Baltimore Removed All Of Its Confederate Statues Overnight

Other cities should do the same

by Sarah Beauchamp

Last night, Baltimore crews worked to remove all of the city's Confederate monuments. They took down four statues in total, including a statue of Robert E. Lee and Thomas "Stonewall" Jackson.

After the violent white supremacist rally in Charlottesville, Virginia, over the weekend that left one counter protester, Heather Heyer, dead, Baltimore City Council passed a resolution on Monday night calling for the immediate deconstruction of these monuments, CBS reports. The Charlottesville rally began with white nationalists protesting the removal of a statue of Robert E. Lee. 

Yesterday, Donald Trump defended the neo-Nazis in Charlottesville, calling many of them "fine people" and claimed they were protecting history by wanting to preserve the monument. “This week, it is Robert E. Lee and this week, Stonewall Jackson. Is it George Washington next?" he said. "You have to ask yourself, where does it stop?” Trump claimed that removing the statues was "changing history" and "culture." 

Only, Lee and Jackson were leaders of the United States' secessionist movement who wanted to preserve the institution of slavery, while Washington (who did hold people in slavery) was one our nation's founders and its first president. 

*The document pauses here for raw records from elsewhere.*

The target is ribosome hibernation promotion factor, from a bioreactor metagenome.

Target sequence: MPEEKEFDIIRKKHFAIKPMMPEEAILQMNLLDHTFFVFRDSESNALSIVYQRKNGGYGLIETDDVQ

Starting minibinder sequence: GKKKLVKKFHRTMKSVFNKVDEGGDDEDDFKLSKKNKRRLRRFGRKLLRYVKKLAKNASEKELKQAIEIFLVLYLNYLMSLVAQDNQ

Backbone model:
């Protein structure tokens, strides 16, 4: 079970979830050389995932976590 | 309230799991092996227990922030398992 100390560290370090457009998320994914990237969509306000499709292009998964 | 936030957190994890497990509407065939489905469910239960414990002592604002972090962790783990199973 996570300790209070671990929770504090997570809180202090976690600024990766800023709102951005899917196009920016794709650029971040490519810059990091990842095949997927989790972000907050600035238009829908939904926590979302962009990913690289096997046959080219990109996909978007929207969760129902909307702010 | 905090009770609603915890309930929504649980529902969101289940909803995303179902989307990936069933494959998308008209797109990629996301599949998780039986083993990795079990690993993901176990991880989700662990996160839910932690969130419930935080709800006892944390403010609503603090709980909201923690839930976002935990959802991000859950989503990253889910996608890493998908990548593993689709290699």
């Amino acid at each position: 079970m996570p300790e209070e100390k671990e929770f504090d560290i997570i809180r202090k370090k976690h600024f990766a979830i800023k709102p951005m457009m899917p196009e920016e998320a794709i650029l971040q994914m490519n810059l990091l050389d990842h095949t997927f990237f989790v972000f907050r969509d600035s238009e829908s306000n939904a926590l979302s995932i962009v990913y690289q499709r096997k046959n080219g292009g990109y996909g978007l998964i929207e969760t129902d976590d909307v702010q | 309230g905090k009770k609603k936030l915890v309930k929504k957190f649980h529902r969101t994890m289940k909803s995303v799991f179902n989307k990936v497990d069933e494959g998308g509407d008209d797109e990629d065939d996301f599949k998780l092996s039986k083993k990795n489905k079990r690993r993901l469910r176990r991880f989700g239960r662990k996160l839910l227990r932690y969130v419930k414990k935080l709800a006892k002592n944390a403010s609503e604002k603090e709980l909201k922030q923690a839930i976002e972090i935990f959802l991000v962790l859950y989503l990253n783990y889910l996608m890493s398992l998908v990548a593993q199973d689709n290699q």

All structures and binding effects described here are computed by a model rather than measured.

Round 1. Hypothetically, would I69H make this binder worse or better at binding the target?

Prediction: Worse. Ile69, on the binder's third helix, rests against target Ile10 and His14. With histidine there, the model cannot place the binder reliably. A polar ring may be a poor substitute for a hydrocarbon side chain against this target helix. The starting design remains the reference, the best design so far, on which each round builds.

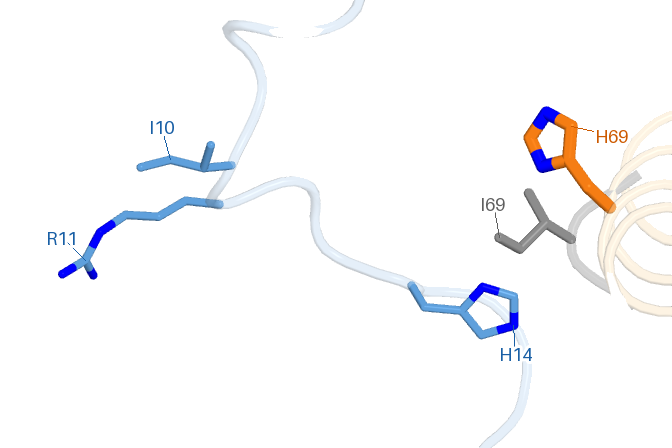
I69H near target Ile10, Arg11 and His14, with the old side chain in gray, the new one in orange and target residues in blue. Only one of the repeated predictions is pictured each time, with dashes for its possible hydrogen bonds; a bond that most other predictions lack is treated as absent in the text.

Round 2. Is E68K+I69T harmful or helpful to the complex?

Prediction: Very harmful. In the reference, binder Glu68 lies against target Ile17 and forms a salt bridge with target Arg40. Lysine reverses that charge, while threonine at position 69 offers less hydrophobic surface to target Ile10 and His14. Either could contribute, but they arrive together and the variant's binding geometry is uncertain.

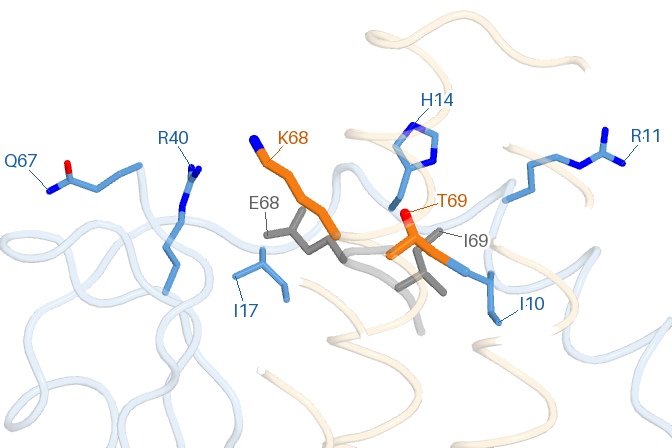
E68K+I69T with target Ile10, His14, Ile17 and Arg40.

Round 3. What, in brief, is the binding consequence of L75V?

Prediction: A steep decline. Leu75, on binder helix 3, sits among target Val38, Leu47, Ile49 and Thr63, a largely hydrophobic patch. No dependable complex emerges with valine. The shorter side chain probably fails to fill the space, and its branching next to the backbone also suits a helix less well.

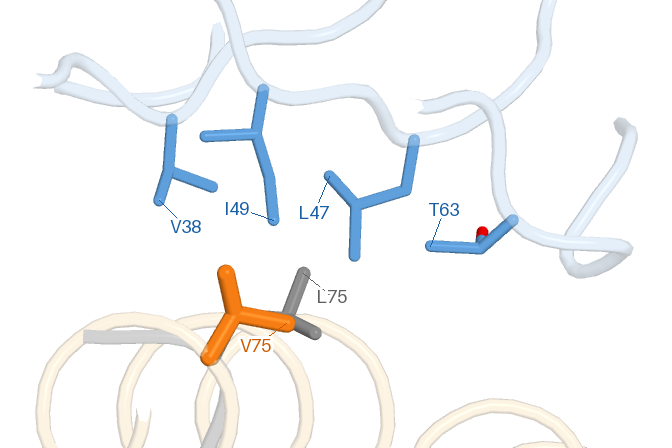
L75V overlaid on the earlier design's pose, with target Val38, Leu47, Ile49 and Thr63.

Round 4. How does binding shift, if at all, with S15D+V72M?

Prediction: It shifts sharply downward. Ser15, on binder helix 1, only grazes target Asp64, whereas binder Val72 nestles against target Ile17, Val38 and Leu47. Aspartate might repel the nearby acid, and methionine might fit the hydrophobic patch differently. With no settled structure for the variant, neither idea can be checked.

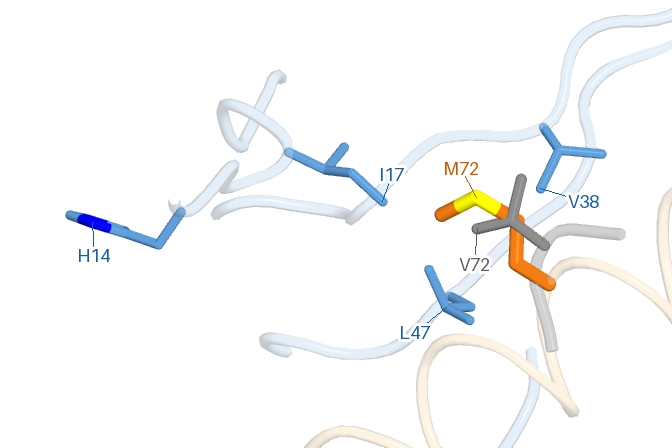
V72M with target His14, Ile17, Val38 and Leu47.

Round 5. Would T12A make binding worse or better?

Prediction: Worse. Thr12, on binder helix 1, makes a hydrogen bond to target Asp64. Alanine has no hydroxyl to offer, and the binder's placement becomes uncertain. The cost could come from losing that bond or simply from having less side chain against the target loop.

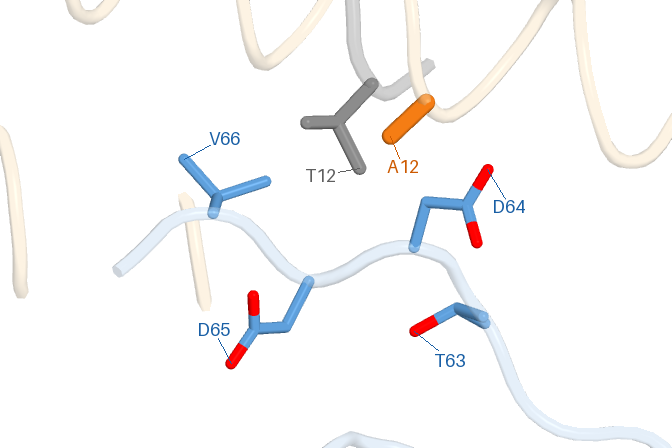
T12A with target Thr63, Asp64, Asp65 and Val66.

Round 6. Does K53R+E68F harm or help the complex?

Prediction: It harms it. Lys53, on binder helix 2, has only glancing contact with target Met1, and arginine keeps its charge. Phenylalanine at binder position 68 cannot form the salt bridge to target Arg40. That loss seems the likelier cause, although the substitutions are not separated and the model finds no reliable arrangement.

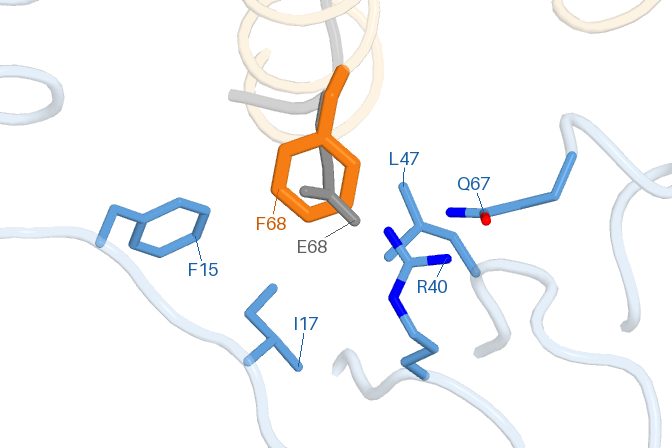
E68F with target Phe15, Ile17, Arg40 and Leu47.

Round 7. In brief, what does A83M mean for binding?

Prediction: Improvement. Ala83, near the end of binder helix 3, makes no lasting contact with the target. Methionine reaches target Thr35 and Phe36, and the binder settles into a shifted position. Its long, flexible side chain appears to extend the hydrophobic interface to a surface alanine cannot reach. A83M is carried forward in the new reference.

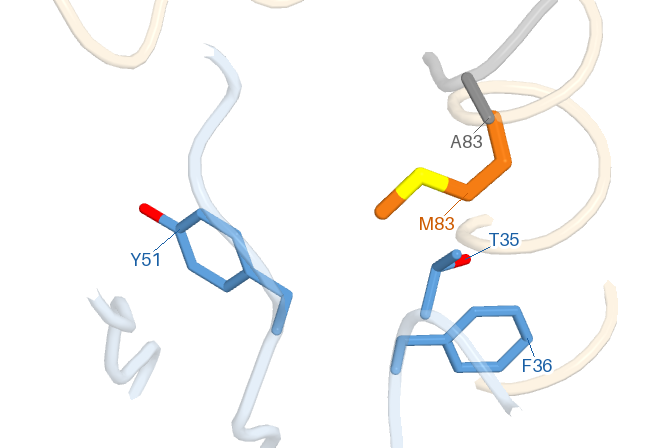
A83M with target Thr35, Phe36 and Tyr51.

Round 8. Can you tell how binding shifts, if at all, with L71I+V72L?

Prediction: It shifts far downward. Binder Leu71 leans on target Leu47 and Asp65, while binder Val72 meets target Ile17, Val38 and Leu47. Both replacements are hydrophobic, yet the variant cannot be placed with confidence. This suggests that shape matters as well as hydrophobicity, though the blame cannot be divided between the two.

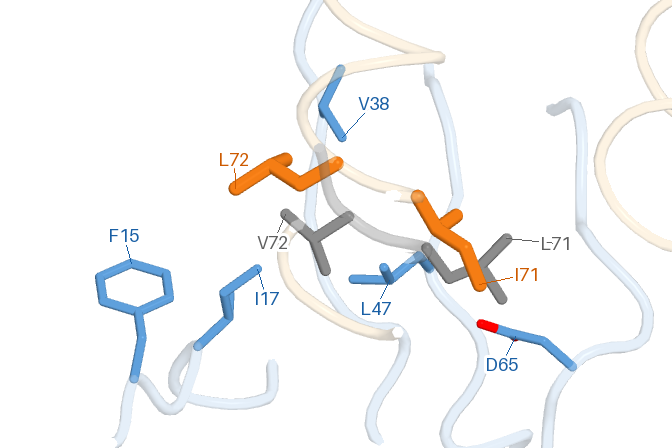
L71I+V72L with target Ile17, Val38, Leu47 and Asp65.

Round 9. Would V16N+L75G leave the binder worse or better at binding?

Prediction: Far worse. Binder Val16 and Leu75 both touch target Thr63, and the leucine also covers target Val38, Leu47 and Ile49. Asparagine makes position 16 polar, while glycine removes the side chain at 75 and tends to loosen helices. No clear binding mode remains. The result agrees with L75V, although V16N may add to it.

All other cities should follow Baltimore's lead. As Don Lemon pointed out on CNN, a black person visiting a monument or park named after Confederate leaders is the same thing as Jewish people in Germany attending Hitler High School. "Can you imagine having to go to a school that has the name of your oppressor on it?" Lemon

. "That would be completely offensive to you on the deepest level, and that's how people of color feel in this country when we have to deal with figures like Robert E. Lee, like Confederate flags. It's no different from flying a swastika."